Prompt:
From the line with "Binder L98->M beside target G76 and K78." through the final line, please write out the listing exactly, including both of those lines.

[Excerpted data]

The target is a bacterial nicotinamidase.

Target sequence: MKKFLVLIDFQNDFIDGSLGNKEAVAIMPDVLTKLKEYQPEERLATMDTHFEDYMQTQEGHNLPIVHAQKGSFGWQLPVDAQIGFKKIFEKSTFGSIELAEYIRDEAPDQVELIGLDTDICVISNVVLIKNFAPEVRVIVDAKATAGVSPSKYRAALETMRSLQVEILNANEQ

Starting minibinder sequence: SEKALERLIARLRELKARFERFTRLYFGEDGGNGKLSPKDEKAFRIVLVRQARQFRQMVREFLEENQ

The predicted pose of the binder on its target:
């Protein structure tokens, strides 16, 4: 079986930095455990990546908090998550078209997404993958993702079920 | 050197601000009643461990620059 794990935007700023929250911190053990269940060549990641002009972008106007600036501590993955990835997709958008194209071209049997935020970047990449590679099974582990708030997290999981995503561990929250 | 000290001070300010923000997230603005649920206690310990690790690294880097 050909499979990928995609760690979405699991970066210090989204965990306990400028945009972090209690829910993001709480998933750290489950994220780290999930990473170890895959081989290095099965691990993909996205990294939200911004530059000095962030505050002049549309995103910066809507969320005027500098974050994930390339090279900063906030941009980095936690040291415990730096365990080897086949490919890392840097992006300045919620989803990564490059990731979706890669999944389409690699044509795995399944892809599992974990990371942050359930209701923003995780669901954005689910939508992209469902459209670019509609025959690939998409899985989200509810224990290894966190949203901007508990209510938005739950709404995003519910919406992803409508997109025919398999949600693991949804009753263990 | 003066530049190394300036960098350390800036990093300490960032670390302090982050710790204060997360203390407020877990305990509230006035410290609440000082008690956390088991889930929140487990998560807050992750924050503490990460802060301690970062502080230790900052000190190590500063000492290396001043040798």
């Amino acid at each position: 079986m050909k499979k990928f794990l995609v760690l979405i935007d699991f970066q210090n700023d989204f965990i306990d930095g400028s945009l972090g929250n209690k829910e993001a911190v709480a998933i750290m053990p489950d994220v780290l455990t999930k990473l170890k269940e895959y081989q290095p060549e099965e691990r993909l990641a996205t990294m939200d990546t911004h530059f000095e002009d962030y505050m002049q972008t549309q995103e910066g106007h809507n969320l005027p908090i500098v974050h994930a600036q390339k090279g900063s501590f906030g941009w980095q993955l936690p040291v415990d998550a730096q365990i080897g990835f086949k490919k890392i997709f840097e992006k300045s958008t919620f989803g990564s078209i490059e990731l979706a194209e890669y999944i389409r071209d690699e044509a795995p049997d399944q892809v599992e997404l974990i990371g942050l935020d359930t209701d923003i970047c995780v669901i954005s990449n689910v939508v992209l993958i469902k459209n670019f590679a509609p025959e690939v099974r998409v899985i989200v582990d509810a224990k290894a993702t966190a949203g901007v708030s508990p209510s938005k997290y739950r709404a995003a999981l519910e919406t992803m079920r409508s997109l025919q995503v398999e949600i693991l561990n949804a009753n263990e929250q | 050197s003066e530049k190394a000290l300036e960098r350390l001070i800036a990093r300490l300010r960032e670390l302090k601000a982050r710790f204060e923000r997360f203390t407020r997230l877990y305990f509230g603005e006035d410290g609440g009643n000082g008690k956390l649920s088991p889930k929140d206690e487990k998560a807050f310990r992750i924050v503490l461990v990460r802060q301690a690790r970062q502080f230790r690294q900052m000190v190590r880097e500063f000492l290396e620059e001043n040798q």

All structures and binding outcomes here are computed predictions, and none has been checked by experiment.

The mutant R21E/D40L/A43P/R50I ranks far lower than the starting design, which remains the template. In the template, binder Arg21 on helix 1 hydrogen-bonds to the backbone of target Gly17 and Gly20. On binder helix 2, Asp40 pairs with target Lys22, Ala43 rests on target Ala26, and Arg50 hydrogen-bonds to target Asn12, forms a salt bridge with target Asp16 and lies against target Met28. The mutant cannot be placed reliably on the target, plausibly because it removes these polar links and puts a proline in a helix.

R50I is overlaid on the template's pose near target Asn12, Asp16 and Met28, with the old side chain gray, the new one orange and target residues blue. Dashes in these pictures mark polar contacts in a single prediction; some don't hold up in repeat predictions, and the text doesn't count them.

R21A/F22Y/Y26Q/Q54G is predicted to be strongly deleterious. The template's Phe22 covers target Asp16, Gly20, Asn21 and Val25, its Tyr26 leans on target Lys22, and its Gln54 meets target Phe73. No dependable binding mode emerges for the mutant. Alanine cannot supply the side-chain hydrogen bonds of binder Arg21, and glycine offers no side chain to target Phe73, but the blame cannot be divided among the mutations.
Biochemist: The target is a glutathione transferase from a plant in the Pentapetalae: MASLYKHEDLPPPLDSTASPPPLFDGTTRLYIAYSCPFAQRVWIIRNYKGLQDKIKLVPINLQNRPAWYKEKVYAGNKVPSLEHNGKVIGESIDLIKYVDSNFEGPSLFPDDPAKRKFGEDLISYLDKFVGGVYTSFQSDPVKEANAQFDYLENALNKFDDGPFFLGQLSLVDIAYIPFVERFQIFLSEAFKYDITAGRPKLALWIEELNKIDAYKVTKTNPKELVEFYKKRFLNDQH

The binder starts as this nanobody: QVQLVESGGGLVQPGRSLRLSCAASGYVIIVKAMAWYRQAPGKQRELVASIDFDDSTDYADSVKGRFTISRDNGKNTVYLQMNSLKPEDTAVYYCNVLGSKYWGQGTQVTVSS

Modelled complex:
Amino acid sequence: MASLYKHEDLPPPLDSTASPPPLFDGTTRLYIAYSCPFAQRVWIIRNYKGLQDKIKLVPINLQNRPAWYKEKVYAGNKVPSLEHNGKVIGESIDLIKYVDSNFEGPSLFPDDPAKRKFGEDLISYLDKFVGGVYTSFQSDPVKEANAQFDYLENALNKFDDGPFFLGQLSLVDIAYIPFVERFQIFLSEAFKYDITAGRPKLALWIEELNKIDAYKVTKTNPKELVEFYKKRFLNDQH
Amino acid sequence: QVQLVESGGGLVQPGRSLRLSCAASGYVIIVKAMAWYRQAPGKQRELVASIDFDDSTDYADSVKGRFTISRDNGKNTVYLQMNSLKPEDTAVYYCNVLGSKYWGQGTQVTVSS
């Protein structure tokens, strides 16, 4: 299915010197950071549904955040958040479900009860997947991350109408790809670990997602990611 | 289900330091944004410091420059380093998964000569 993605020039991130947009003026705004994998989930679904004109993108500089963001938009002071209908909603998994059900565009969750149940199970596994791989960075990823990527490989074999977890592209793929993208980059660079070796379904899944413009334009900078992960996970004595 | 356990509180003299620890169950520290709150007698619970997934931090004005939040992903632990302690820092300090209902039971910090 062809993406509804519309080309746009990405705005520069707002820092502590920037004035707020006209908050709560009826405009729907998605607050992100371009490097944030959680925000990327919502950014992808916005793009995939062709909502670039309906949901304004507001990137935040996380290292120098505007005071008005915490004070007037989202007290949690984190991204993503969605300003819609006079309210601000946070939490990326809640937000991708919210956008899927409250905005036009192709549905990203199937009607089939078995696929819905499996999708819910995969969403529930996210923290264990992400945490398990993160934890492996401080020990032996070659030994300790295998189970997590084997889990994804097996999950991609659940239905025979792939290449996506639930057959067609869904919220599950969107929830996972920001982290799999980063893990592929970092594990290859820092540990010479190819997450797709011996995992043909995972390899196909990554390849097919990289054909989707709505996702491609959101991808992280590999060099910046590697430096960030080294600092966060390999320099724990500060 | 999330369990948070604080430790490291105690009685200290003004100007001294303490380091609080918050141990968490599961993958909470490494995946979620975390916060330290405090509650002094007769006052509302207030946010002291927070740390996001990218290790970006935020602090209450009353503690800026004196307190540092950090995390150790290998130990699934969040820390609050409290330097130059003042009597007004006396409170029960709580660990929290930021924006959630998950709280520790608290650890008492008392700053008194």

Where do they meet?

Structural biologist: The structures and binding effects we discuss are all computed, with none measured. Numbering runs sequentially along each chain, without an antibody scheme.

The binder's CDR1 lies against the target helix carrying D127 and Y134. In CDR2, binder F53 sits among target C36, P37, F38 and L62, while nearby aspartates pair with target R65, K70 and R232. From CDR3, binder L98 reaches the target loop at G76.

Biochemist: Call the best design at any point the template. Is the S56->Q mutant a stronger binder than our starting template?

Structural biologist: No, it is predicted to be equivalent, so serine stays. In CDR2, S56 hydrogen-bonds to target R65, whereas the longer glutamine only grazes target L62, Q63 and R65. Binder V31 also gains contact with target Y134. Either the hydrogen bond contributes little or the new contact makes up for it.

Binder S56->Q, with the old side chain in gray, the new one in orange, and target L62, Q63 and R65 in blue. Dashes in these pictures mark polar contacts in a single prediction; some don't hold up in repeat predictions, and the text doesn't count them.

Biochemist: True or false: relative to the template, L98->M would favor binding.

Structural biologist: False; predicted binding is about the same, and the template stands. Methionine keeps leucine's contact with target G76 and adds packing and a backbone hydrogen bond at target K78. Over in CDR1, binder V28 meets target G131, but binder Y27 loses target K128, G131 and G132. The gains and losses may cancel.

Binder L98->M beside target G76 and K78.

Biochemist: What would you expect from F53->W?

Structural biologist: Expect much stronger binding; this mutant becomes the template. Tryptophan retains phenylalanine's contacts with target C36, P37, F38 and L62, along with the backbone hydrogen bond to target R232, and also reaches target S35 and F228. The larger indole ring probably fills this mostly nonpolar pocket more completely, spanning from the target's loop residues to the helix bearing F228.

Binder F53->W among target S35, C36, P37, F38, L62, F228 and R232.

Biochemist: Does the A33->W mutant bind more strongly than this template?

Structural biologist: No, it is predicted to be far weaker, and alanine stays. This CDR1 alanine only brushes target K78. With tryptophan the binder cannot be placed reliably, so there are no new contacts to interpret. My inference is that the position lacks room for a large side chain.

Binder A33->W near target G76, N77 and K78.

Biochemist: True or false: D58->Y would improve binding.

[/Excerpted data]

Exercise response:
Binder L98->M beside target G76 and K78.

Biochemist: What would you expect from F53->W?

Structural biologist: Expect much stronger binding; this mutant becomes the template. Tryptophan retains phenylalanine's contacts with target C36, P37, F38 and L62, along with the backbone hydrogen bond to target R232, and also reaches target S35 and F228. The larger indole ring probably fills this mostly nonpolar pocket more completely, spanning from the target's loop residues to the helix bearing F228.

Binder F53->W among target S35, C36, P37, F38, L62, F228 and R232.

Biochemist: Does the A33->W mutant bind more strongly than this template?

Structural biologist: No, it is predicted to be far weaker, and alanine stays. This CDR1 alanine only brushes target K78. With tryptophan the binder cannot be placed reliably, so there are no new contacts to interpret. My inference is that the position lacks room for a large side chain.

Binder A33->W near target G76, N77 and K78.

Biochemist: True or false: D58->Y would improve binding.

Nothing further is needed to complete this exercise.